Я радостно обнял отца. Как я соскучился по ним, по матери и отцу, по дому, по уюту. Только снова жизнь с чистого листа, без перспективы, без надежды.
После обеда позвонил Сигаеву, тот тоже обрадовался.
— Давай, подгребай к нам к вечеру, там и расскажешь о своих новых приключениях.
Стоило бы поведать, скинуть груз с души, только что рассказывать? Как обманывал народ, заманивал его в дьявольские сети, выуживал из карманов последнее? Об этом даже вспоминать тошно, а уж рассказывать кому — геройство липовое, гордиться больно нечем. И оправдывать себя не хочется: делал ведь всё сознательно, никто в шею не толкал, на цепь не сажал, с приставленным к спине пистолетом позади не стоял. Любой меня сможет в этом упрекнуть, и может быть, будет прав. Но легче ли мне будет от этого?
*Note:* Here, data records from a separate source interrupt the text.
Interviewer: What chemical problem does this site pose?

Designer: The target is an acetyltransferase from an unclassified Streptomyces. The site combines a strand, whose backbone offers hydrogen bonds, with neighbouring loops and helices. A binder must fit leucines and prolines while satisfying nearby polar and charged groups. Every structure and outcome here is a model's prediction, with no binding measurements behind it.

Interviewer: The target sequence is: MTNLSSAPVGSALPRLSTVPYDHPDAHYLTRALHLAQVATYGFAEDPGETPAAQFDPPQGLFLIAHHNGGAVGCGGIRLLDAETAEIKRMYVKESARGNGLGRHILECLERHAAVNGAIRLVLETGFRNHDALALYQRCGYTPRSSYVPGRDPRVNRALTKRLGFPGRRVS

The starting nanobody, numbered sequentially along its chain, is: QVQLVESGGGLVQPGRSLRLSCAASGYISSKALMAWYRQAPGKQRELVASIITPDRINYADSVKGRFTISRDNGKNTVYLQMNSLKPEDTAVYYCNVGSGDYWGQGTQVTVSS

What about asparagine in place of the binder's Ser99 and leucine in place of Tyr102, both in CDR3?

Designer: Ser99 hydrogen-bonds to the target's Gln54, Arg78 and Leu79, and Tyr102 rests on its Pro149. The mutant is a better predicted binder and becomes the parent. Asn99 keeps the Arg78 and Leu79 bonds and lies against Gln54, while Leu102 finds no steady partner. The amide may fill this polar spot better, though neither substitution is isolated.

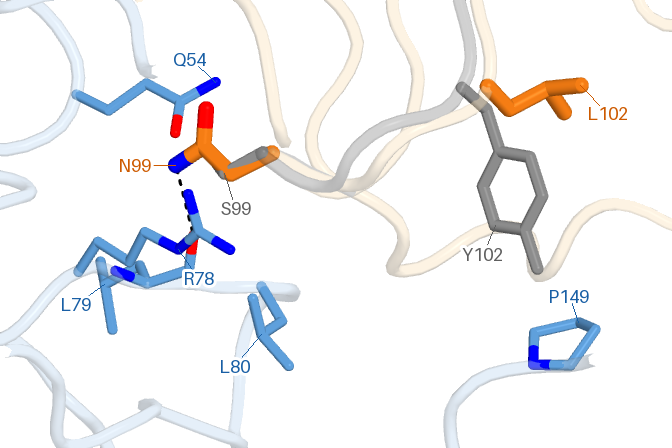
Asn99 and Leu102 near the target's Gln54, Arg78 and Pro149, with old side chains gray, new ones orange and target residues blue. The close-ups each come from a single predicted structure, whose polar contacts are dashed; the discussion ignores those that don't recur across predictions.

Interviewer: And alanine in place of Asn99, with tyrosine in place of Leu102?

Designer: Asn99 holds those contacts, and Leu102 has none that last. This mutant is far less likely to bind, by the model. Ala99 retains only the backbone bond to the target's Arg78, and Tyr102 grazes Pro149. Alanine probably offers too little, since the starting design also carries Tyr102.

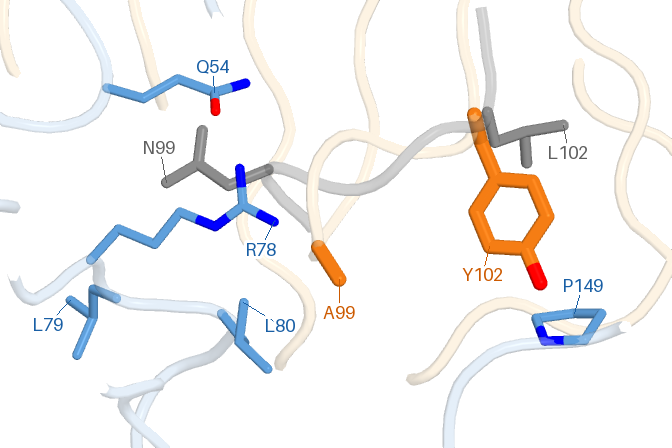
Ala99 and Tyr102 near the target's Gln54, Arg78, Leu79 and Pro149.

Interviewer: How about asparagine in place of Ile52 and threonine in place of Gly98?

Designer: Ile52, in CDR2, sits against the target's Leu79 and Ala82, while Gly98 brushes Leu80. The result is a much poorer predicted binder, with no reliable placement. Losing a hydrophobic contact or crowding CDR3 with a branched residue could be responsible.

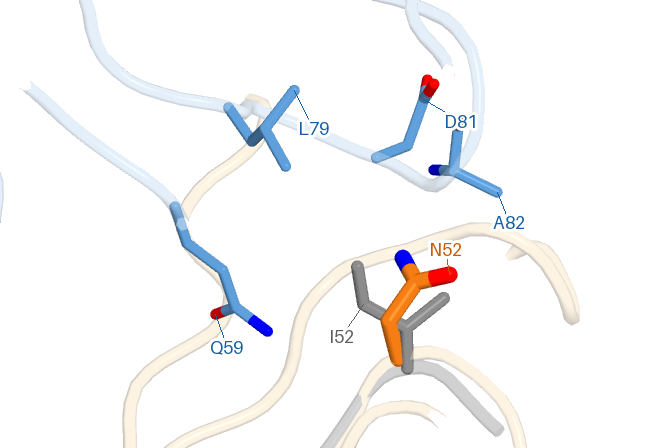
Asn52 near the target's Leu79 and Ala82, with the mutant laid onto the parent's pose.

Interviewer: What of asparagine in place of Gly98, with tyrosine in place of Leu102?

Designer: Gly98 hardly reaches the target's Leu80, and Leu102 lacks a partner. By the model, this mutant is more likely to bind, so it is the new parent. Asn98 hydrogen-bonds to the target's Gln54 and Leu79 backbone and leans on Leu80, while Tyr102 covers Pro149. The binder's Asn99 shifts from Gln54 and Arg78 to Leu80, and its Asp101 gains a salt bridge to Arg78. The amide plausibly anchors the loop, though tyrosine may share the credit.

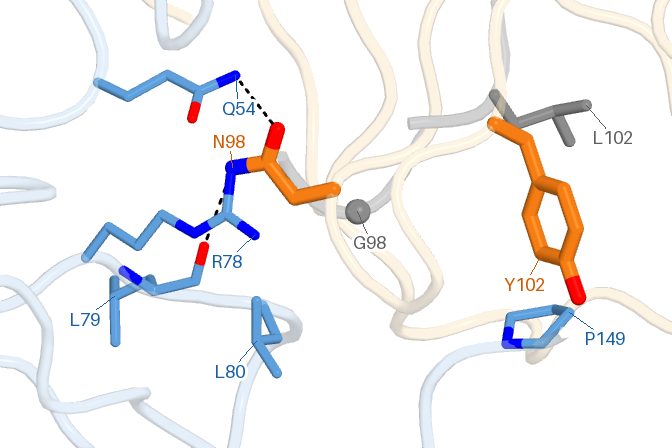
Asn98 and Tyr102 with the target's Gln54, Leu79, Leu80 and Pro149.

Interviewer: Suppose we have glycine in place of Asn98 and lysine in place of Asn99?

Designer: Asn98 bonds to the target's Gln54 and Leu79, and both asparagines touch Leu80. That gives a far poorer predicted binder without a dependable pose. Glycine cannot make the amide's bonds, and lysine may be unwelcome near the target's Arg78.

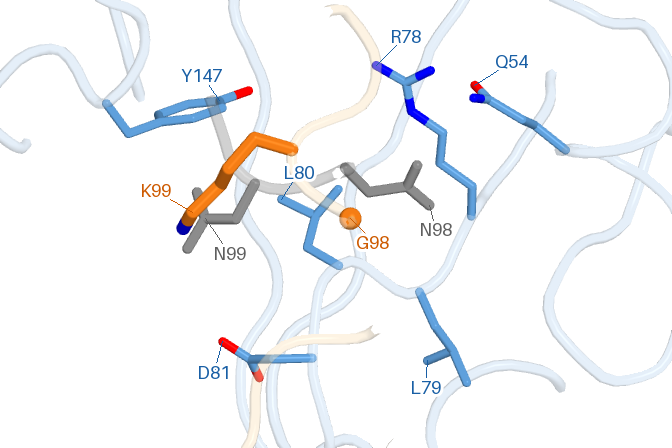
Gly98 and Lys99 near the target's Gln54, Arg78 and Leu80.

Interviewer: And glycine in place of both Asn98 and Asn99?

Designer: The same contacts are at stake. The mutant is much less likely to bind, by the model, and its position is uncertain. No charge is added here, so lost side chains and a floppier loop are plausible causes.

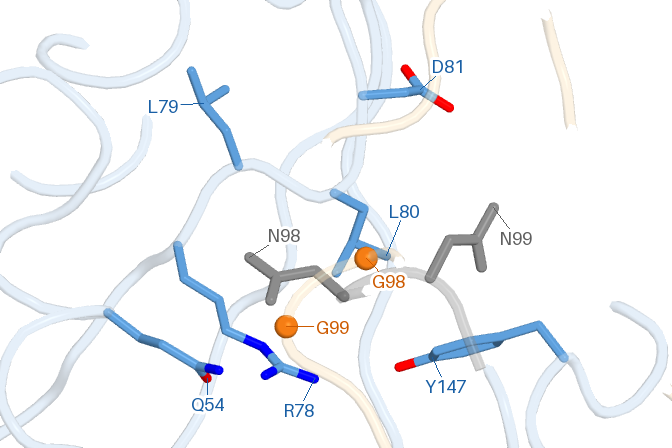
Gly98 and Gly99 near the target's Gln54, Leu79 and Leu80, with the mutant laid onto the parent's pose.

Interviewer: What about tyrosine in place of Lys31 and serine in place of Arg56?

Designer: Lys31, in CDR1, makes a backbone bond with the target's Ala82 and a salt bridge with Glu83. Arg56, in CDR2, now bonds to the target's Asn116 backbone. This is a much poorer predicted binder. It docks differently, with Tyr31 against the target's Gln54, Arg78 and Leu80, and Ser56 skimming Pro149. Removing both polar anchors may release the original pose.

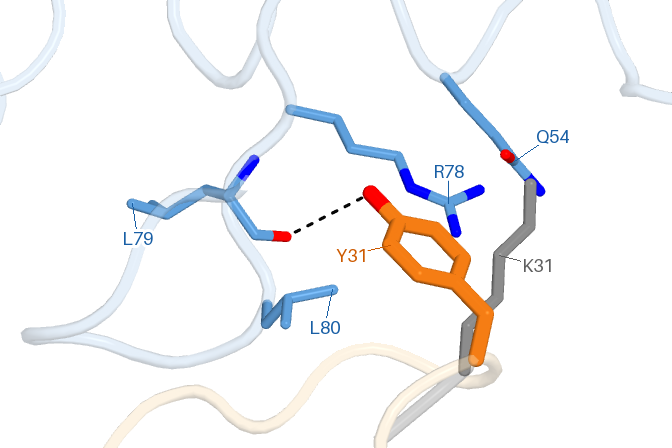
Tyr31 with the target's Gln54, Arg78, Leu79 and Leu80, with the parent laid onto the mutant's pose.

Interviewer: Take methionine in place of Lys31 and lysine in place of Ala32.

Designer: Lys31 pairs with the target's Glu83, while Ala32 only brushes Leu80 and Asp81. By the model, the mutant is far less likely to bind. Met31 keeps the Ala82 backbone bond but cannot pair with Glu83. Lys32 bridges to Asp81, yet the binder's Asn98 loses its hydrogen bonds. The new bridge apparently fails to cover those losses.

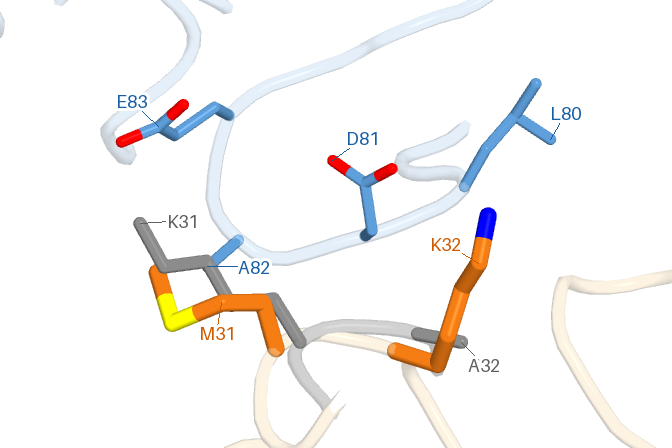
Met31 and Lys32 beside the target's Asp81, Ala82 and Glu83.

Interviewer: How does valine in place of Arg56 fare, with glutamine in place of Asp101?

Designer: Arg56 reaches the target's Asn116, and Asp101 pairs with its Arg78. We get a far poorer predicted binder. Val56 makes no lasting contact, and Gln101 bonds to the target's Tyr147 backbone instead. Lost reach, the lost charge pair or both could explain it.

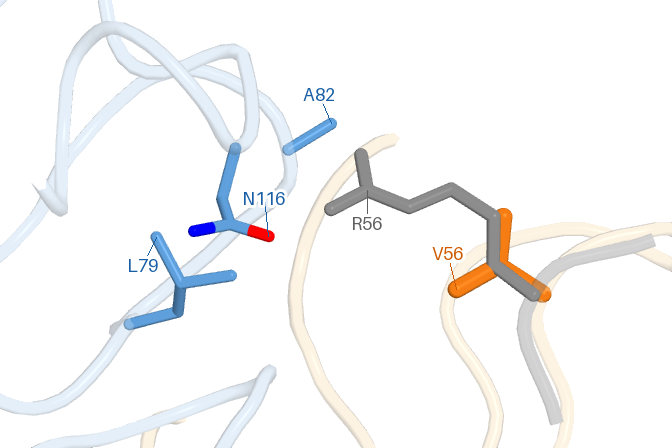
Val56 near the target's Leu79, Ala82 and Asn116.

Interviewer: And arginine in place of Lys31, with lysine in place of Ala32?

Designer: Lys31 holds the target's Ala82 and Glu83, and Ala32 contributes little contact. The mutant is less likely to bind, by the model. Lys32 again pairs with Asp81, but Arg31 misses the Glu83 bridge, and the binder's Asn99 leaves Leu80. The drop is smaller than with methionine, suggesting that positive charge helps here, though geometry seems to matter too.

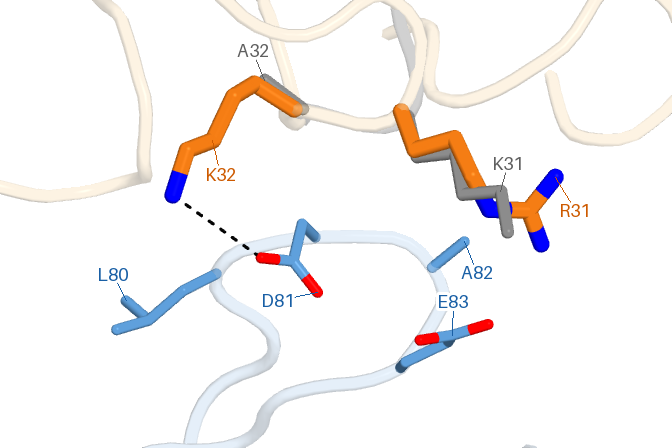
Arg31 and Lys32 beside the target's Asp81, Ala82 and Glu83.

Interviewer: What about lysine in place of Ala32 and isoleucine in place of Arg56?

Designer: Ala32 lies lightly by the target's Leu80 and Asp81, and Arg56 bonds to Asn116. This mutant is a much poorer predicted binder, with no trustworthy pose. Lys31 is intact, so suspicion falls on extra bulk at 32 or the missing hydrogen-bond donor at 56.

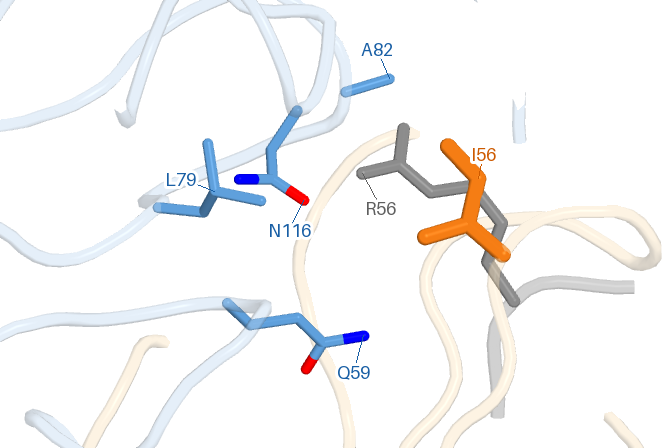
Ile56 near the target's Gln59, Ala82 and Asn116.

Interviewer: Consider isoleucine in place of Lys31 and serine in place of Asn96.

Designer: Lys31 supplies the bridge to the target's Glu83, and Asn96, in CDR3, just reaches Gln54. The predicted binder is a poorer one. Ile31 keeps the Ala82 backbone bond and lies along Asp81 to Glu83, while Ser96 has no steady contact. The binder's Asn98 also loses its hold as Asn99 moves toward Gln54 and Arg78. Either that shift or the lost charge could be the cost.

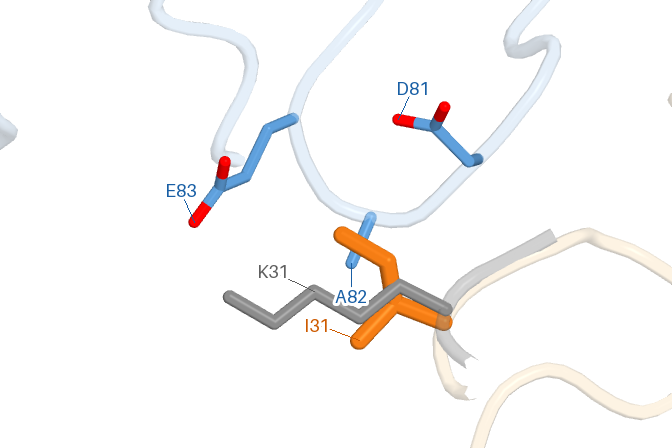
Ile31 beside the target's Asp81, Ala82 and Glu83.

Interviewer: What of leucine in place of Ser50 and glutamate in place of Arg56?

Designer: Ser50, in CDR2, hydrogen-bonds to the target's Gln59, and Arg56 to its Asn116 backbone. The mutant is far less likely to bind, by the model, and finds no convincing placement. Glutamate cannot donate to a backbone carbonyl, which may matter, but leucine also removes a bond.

Сигаев немного похудел, Люся и так была худышкой, а теперь одни глаза да скулы (Павлик, видно, давал им жару), но они были счастливы: у них появилась новая радость в жизни, новый смысл. Сейчас, правда, Павлик лежал в детской кроватке, как пай-мальчик: глядел на висящую над ним погремушку, гулил и чему-то улыбался. Я смотрел на него даже с некоторой завистью: у меня ведь тоже мог быть такой малыш, и я бы мог также сильно его любить, как Сигаевы своего сына, но — увы!
Мои размышления прервал Михаил:
— И все-таки как хочешь, Диман, а мы только в тебе видим крестного нашего сына. Правда, Люся?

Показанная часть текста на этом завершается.